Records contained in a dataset
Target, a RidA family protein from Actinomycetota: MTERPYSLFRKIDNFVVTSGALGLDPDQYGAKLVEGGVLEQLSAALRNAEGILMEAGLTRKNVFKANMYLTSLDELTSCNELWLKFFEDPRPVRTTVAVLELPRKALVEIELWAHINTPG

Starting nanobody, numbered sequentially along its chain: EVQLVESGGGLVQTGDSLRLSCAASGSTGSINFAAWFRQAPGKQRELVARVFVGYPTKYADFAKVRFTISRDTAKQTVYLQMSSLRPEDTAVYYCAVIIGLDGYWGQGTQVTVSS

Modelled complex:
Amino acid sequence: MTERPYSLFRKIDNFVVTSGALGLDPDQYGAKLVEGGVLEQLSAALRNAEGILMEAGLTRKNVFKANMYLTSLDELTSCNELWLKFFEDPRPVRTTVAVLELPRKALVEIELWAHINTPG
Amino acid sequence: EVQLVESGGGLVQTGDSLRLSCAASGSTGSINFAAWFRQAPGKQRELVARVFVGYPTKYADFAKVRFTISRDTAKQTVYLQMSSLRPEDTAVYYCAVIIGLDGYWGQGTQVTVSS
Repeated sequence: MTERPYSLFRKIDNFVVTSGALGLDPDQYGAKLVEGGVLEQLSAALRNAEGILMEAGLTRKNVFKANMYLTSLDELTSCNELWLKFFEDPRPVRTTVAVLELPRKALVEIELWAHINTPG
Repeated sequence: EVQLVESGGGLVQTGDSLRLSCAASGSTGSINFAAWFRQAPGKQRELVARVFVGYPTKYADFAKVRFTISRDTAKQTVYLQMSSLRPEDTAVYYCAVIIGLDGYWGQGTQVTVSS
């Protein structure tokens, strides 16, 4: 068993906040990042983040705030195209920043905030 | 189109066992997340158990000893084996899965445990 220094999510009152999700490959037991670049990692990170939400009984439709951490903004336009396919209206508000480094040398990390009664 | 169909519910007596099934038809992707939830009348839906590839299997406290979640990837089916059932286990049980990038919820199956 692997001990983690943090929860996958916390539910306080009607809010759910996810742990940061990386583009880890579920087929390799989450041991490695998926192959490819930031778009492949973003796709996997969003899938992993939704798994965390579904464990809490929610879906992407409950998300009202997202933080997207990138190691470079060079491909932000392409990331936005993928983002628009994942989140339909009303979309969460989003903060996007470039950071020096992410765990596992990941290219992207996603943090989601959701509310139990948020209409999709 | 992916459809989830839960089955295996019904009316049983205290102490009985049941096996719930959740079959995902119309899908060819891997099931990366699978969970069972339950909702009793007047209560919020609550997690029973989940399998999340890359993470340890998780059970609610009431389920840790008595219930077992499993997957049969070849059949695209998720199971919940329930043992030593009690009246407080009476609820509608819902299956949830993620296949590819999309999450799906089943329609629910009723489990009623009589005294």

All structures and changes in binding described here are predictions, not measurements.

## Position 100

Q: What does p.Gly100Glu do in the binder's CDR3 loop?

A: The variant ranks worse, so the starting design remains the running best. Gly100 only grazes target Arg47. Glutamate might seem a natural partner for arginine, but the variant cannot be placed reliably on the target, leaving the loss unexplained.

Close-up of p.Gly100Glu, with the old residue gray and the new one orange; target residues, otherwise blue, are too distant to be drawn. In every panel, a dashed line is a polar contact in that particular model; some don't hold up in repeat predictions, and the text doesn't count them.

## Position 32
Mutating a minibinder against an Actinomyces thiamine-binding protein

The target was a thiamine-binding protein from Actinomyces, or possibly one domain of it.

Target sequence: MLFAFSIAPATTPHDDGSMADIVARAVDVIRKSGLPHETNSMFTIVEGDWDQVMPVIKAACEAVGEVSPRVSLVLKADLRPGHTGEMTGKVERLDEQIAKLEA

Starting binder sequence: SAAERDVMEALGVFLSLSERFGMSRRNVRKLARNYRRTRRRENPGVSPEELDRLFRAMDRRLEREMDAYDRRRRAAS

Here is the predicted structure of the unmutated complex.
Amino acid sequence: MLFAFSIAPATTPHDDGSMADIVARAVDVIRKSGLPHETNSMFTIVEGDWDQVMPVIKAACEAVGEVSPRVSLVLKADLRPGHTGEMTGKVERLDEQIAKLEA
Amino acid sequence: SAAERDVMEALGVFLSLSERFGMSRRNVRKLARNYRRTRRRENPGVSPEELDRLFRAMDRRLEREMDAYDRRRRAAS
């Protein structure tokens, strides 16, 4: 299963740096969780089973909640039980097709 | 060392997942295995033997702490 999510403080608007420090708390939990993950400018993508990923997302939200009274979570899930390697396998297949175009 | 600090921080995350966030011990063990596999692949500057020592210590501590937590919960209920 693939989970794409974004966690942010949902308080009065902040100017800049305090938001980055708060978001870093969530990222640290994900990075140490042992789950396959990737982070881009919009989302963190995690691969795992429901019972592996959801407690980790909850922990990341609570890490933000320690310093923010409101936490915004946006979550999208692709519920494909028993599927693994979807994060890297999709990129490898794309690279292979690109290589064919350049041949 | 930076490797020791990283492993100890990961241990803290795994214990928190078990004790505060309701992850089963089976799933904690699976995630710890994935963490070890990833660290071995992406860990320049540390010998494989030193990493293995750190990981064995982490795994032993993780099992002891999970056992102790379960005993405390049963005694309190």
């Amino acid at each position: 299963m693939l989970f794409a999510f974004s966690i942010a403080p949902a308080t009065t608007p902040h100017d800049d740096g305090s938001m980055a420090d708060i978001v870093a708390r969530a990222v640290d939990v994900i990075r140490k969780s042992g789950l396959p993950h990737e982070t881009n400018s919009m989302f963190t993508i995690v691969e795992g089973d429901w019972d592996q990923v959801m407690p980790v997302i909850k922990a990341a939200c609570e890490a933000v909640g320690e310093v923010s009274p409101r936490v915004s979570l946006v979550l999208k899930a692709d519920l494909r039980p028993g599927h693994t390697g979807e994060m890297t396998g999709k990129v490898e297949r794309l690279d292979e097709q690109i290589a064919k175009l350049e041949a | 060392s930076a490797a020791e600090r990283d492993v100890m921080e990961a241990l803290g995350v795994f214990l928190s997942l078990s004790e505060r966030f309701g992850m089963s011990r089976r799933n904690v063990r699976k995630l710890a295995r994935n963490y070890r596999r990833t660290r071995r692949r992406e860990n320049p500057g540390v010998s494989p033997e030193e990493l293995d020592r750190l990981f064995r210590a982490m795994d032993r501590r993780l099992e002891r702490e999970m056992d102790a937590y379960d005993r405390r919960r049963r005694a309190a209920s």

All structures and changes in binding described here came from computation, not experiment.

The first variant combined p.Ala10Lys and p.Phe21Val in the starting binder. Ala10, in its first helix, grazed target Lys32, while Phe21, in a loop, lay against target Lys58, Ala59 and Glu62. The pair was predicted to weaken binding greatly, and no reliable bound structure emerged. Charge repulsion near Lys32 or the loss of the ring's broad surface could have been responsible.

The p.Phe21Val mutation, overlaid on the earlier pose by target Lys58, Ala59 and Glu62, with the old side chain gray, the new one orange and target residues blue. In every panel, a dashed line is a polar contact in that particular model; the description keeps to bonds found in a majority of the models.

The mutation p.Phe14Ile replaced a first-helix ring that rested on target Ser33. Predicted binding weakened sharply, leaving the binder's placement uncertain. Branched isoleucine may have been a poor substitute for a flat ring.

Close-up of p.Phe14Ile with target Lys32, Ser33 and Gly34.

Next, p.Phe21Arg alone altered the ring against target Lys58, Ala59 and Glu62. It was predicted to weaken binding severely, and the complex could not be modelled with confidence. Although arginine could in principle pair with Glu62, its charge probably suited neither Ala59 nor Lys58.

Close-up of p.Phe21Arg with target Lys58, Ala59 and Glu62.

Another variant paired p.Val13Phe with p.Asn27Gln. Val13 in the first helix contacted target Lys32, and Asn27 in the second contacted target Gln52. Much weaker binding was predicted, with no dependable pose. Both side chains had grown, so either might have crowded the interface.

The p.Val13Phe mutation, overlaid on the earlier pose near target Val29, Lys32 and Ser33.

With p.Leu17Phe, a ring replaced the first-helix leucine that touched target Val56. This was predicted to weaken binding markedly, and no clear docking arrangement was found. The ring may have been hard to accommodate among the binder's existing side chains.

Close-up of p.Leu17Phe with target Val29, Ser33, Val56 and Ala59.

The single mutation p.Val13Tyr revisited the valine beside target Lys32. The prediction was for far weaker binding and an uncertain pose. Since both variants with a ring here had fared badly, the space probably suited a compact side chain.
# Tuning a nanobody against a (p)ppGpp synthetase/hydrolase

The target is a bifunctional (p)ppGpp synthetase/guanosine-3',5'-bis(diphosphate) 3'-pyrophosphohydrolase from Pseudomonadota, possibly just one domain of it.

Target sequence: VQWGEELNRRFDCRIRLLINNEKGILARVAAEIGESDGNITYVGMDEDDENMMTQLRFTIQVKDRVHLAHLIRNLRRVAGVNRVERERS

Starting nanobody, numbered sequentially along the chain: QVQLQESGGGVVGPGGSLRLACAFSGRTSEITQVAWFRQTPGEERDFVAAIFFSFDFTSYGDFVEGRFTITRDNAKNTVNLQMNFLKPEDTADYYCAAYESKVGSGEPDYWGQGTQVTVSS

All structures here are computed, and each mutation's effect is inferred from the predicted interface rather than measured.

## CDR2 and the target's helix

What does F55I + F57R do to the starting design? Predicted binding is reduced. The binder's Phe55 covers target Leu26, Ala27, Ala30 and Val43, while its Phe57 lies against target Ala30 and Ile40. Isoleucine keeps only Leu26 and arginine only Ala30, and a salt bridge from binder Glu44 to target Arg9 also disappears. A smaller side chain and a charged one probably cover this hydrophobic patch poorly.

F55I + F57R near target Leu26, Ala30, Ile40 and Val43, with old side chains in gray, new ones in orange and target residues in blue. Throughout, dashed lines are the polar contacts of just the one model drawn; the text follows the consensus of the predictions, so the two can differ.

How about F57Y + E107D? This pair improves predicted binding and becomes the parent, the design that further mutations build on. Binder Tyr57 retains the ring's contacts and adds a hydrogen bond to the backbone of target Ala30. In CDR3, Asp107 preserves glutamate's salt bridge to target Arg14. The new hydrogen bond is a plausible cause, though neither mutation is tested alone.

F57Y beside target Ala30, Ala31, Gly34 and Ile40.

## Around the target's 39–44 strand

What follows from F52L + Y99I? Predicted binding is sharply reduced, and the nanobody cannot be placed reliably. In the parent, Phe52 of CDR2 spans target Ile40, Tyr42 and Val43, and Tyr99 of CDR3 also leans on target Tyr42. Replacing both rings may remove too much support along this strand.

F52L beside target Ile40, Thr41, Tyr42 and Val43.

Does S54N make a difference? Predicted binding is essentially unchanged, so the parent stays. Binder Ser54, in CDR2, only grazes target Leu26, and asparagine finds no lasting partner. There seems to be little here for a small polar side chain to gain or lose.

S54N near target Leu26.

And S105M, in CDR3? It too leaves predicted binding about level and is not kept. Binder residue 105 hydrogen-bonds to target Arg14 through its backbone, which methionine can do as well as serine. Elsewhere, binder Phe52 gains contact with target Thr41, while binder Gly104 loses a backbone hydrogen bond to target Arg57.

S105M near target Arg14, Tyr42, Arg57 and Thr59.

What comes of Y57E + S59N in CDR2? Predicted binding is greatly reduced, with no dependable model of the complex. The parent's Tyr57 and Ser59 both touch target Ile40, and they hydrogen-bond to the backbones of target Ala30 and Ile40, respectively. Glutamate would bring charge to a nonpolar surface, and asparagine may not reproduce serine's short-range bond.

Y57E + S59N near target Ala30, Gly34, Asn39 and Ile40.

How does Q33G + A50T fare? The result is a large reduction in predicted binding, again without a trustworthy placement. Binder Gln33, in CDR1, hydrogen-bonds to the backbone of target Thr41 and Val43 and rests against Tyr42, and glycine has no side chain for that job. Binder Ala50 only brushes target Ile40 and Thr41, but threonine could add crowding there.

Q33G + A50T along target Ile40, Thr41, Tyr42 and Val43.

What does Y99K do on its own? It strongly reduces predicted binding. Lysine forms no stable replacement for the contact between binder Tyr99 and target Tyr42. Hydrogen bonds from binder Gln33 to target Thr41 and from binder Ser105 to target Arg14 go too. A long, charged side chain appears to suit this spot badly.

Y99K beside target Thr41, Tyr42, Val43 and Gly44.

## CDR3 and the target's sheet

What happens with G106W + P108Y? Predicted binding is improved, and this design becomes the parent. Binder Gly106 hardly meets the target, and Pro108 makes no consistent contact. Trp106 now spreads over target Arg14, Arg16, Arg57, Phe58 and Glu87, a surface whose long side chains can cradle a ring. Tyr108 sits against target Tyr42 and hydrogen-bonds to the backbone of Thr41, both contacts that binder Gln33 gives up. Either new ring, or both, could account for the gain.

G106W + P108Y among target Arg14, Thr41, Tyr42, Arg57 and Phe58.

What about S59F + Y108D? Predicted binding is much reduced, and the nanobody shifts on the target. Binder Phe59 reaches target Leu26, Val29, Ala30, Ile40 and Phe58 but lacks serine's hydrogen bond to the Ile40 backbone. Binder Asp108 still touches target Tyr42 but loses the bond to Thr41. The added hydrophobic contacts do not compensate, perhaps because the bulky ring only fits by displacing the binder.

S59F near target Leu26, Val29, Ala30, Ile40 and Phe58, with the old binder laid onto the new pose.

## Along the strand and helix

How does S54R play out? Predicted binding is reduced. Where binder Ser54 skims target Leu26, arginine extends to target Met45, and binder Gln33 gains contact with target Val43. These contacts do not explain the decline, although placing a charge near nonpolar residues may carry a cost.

• _THE PROBLEM_
Give only the lines from the one holding "The p.Val13Phe mutation, overlaid" through the one holding "Close-up of p.Leu17Phe", each restated exactly as it appears above.

• _COMPLETED EXERCISE_
The p.Val13Phe mutation, overlaid on the earlier pose near target Val29, Lys32 and Ser33.

With p.Leu17Phe, a ring replaced the first-helix leucine that touched target Val56. This was predicted to weaken binding markedly, and no clear docking arrangement was found. The ring may have been hard to accommodate among the binder's existing side chains.

Close-up of p.Leu17Phe with target Val29, Ser33, Val56 and Ala59.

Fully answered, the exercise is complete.